### Description of the task
An exact transcription of every record is needed, leaving out the pictures.
Information given Start Marker
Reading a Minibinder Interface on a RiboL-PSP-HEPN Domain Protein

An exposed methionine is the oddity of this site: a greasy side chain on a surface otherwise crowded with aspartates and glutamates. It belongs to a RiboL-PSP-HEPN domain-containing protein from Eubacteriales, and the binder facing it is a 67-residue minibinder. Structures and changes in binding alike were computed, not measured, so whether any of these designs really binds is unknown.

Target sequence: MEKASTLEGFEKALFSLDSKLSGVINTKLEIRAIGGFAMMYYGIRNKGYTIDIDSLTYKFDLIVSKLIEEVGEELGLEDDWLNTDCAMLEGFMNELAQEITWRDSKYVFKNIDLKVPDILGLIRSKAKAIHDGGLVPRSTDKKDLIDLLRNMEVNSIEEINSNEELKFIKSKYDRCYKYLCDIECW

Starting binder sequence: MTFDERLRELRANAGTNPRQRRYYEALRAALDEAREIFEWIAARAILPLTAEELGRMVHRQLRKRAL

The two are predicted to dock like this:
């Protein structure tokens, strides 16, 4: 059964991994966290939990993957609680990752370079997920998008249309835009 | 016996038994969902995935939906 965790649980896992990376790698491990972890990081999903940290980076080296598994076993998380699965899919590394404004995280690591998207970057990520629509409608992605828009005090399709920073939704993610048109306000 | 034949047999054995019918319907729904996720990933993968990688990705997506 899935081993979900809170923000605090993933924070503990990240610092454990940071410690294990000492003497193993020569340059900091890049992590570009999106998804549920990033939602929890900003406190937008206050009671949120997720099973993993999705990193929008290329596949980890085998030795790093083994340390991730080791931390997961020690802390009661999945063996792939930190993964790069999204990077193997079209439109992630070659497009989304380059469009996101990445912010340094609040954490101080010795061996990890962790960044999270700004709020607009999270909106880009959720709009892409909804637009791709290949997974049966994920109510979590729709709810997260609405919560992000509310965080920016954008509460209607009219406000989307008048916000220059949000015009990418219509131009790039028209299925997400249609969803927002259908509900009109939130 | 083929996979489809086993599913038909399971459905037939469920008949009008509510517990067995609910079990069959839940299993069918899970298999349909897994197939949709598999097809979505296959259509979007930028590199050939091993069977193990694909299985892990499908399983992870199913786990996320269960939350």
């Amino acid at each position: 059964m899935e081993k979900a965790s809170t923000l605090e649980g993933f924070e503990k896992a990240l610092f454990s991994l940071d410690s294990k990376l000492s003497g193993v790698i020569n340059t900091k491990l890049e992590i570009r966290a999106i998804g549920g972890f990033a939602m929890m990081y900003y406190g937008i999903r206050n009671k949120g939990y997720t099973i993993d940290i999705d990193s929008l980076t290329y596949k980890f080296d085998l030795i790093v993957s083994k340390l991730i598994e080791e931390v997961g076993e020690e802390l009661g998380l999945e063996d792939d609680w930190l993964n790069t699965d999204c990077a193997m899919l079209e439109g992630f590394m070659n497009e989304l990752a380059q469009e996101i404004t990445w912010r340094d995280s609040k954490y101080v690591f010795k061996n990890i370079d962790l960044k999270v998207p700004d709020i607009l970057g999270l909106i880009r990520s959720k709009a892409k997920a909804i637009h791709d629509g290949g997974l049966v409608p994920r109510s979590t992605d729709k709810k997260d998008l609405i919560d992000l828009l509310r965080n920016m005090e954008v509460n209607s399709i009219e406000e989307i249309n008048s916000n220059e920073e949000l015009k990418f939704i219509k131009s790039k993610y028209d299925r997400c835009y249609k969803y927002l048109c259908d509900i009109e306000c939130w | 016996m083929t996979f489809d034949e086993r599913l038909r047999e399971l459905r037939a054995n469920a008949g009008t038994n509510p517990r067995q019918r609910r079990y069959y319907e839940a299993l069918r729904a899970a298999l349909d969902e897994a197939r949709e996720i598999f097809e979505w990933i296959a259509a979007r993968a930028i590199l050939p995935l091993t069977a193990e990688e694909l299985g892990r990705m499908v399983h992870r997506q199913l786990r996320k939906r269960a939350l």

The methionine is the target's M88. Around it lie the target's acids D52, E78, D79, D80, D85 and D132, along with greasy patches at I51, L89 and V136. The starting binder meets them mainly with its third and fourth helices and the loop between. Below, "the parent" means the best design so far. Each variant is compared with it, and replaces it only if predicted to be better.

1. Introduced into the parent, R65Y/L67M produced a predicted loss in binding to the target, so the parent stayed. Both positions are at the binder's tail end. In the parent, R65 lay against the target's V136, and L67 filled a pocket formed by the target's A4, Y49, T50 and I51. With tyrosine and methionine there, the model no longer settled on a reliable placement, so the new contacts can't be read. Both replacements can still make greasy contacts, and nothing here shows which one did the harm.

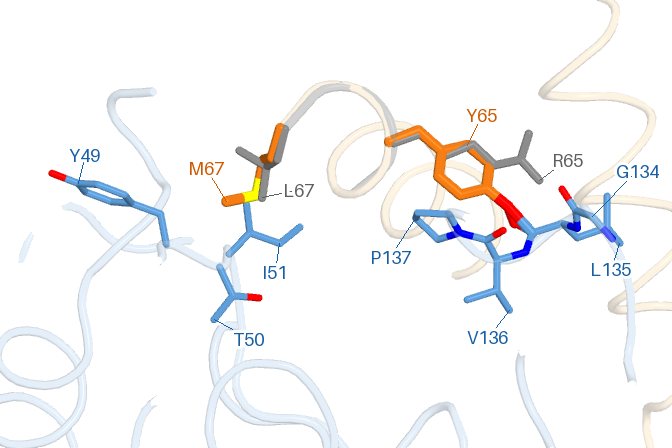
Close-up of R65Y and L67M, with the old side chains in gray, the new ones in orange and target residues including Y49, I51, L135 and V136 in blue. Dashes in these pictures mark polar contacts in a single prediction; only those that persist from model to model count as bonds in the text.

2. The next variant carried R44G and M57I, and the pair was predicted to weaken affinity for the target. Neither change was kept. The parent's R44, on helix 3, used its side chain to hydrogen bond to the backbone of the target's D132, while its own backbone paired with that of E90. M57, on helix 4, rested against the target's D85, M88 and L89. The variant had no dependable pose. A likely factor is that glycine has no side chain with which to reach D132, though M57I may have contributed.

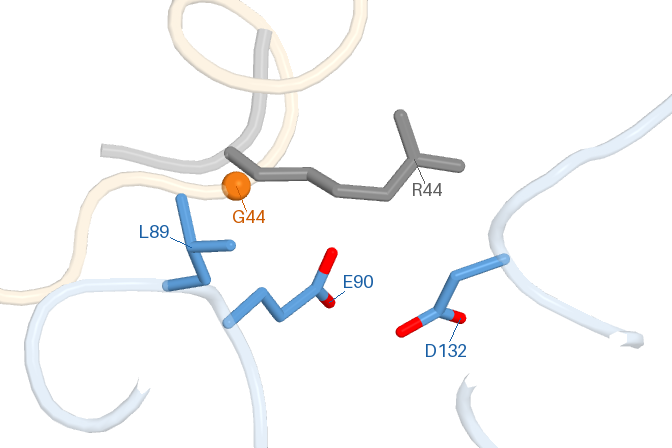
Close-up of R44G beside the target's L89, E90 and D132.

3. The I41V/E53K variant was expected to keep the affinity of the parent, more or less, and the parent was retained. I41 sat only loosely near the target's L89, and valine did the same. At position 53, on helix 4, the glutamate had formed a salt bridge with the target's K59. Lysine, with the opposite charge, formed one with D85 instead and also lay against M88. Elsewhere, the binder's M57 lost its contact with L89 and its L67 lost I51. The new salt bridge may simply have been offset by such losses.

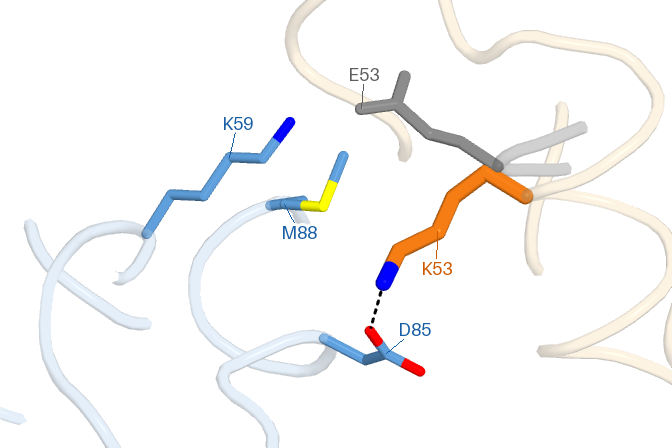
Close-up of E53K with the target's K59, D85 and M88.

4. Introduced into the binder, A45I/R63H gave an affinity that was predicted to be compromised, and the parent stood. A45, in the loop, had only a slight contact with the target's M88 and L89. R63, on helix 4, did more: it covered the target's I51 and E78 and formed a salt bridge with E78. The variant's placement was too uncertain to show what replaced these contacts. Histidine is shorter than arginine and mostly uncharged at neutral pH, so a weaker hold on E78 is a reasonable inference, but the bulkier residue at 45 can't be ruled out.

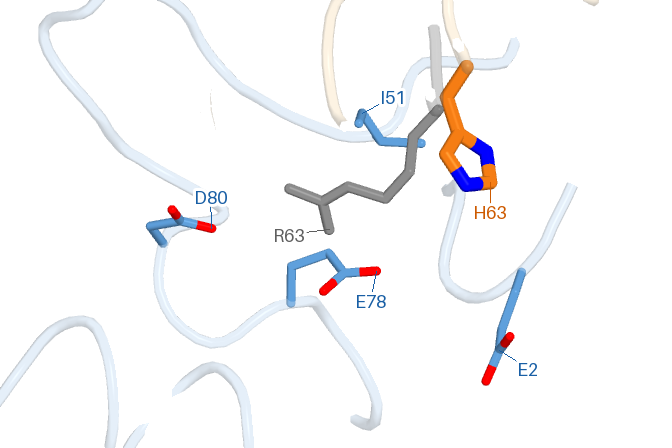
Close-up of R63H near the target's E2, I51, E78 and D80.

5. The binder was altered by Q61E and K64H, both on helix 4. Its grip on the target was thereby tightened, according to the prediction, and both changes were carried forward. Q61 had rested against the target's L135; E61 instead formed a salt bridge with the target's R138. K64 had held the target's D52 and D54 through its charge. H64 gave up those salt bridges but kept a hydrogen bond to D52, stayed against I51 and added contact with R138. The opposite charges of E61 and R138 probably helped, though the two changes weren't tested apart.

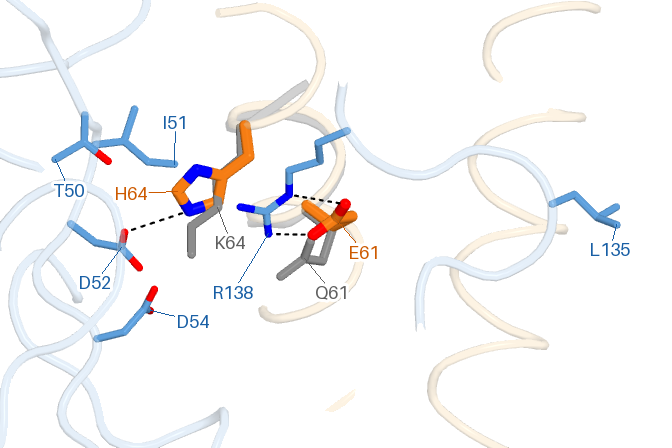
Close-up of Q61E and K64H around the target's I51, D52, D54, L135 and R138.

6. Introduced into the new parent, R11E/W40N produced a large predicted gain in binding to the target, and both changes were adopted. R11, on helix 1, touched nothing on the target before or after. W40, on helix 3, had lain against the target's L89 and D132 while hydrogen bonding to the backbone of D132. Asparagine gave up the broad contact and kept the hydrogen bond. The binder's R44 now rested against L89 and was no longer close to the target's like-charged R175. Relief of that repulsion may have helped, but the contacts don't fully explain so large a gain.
Information given End Marker
### Written reply
Reading a Minibinder Interface on a RiboL-PSP-HEPN Domain Protein

An exposed methionine is the oddity of this site: a greasy side chain on a surface otherwise crowded with aspartates and glutamates. It belongs to a RiboL-PSP-HEPN domain-containing protein from Eubacteriales, and the binder facing it is a 67-residue minibinder. Structures and changes in binding alike were computed, not measured, so whether any of these designs really binds is unknown.

Target sequence: MEKASTLEGFEKALFSLDSKLSGVINTKLEIRAIGGFAMMYYGIRNKGYTIDIDSLTYKFDLIVSKLIEEVGEELGLEDDWLNTDCAMLEGFMNELAQEITWRDSKYVFKNIDLKVPDILGLIRSKAKAIHDGGLVPRSTDKKDLIDLLRNMEVNSIEEINSNEELKFIKSKYDRCYKYLCDIECW

Starting binder sequence: MTFDERLRELRANAGTNPRQRRYYEALRAALDEAREIFEWIAARAILPLTAEELGRMVHRQLRKRAL

The two are predicted to dock like this:
């Protein structure tokens, strides 16, 4: 059964991994966290939990993957609680990752370079997920998008249309835009 | 016996038994969902995935939906 965790649980896992990376790698491990972890990081999903940290980076080296598994076993998380699965899919590394404004995280690591998207970057990520629509409608992605828009005090399709920073939704993610048109306000 | 034949047999054995019918319907729904996720990933993968990688990705997506 899935081993979900809170923000605090993933924070503990990240610092454990940071410690294990000492003497193993020569340059900091890049992590570009999106998804549920990033939602929890900003406190937008206050009671949120997720099973993993999705990193929008290329596949980890085998030795790093083994340390991730080791931390997961020690802390009661999945063996792939930190993964790069999204990077193997079209439109992630070659497009989304380059469009996101990445912010340094609040954490101080010795061996990890962790960044999270700004709020607009999270909106880009959720709009892409909804637009791709290949997974049966994920109510979590729709709810997260609405919560992000509310965080920016954008509460209607009219406000989307008048916000220059949000015009990418219509131009790039028209299925997400249609969803927002259908509900009109939130 | 083929996979489809086993599913038909399971459905037939469920008949009008509510517990067995609910079990069959839940299993069918899970298999349909897994197939949709598999097809979505296959259509979007930028590199050939091993069977193990694909299985892990499908399983992870199913786990996320269960939350």
């Amino acid at each position: 059964m899935e081993k979900a965790s809170t923000l605090e649980g993933f924070e503990k896992a990240l610092f454990s991994l940071d410690s294990k990376l000492s003497g193993v790698i020569n340059t900091k491990l890049e992590i570009r966290a999106i998804g549920g972890f990033a939602m929890m990081y900003y406190g937008i999903r206050n009671k949120g939990y997720t099973i993993d940290i999705d990193s929008l980076t290329y596949k980890f080296d085998l030795i790093v993957s083994k340390l991730i598994e080791e931390v997961g076993e020690e802390l009661g998380l999945e063996d792939d609680w930190l993964n790069t699965d999204c990077a193997m899919l079209e439109g992630f590394m070659n497009e989304l990752a380059q469009e996101i404004t990445w912010r340094d995280s609040k954490y101080v690591f010795k061996n990890i370079d962790l960044k999270v998207p700004d709020i607009l970057g999270l909106i880009r990520s959720k709009a892409k997920a909804i637009h791709d629509g290949g997974l049966v409608p994920r109510s979590t992605d729709k709810k997260d998008l609405i919560d992000l828009l509310r965080n920016m005090e954008v509460n209607s399709i009219e406000e989307i249309n008048s916000n220059e920073e949000l015009k990418f939704i219509k131009s790039k993610y028209d299925r997400c835009y249609k969803y927002l048109c259908d509900i009109e306000c939130w | 016996m083929t996979f489809d034949e086993r599913l038909r047999e399971l459905r037939a054995n469920a008949g009008t038994n509510p517990r067995q019918r609910r079990y069959y319907e839940a299993l069918r729904a899970a298999l349909d969902e897994a197939r949709e996720i598999f097809e979505w990933i296959a259509a979007r993968a930028i590199l050939p995935l091993t069977a193990e990688e694909l299985g892990r990705m499908v399983h992870r997506q199913l786990r996320k939906r269960a939350l």

The methionine is the target's M88. Around it lie the target's acids D52, E78, D79, D80, D85 and D132, along with greasy patches at I51, L89 and V136. The starting binder meets them mainly with its third and fourth helices and the loop between. Below, "the parent" means the best design so far. Each variant is compared with it, and replaces it only if predicted to be better.

1. Introduced into the parent, R65Y/L67M produced a predicted loss in binding to the target, so the parent stayed. Both positions are at the binder's tail end. In the parent, R65 lay against the target's V136, and L67 filled a pocket formed by the target's A4, Y49, T50 and I51. With tyrosine and methionine there, the model no longer settled on a reliable placement, so the new contacts can't be read. Both replacements can still make greasy contacts, and nothing here shows which one did the harm.

Close-up of R65Y and L67M, with the old side chains in gray, the new ones in orange and target residues including Y49, I51, L135 and V136 in blue. Dashes in these pictures mark polar contacts in a single prediction; only those that persist from model to model count as bonds in the text.

2. The next variant carried R44G and M57I, and the pair was predicted to weaken affinity for the target. Neither change was kept. The parent's R44, on helix 3, used its side chain to hydrogen bond to the backbone of the target's D132, while its own backbone paired with that of E90. M57, on helix 4, rested against the target's D85, M88 and L89. The variant had no dependable pose. A likely factor is that glycine has no side chain with which to reach D132, though M57I may have contributed.

Close-up of R44G beside the target's L89, E90 and D132.

3. The I41V/E53K variant was expected to keep the affinity of the parent, more or less, and the parent was retained. I41 sat only loosely near the target's L89, and valine did the same. At position 53, on helix 4, the glutamate had formed a salt bridge with the target's K59. Lysine, with the opposite charge, formed one with D85 instead and also lay against M88. Elsewhere, the binder's M57 lost its contact with L89 and its L67 lost I51. The new salt bridge may simply have been offset by such losses.

Close-up of E53K with the target's K59, D85 and M88.

4. Introduced into the binder, A45I/R63H gave an affinity that was predicted to be compromised, and the parent stood. A45, in the loop, had only a slight contact with the target's M88 and L89. R63, on helix 4, did more: it covered the target's I51 and E78 and formed a salt bridge with E78. The variant's placement was too uncertain to show what replaced these contacts. Histidine is shorter than arginine and mostly uncharged at neutral pH, so a weaker hold on E78 is a reasonable inference, but the bulkier residue at 45 can't be ruled out.

Close-up of R63H near the target's E2, I51, E78 and D80.

5. The binder was altered by Q61E and K64H, both on helix 4. Its grip on the target was thereby tightened, according to the prediction, and both changes were carried forward. Q61 had rested against the target's L135; E61 instead formed a salt bridge with the target's R138. K64 had held the target's D52 and D54 through its charge. H64 gave up those salt bridges but kept a hydrogen bond to D52, stayed against I51 and added contact with R138. The opposite charges of E61 and R138 probably helped, though the two changes weren't tested apart.

Close-up of Q61E and K64H around the target's I51, D52, D54, L135 and R138.

6. Introduced into the new parent, R11E/W40N produced a large predicted gain in binding to the target, and both changes were adopted. R11, on helix 1, touched nothing on the target before or after. W40, on helix 3, had lain against the target's L89 and D132 while hydrogen bonding to the backbone of D132. Asparagine gave up the broad contact and kept the hydrogen bond. The binder's R44 now rested against L89 and was no longer close to the target's like-charged R175. Relief of that repulsion may have helped, but the contacts don't fully explain so large a gain.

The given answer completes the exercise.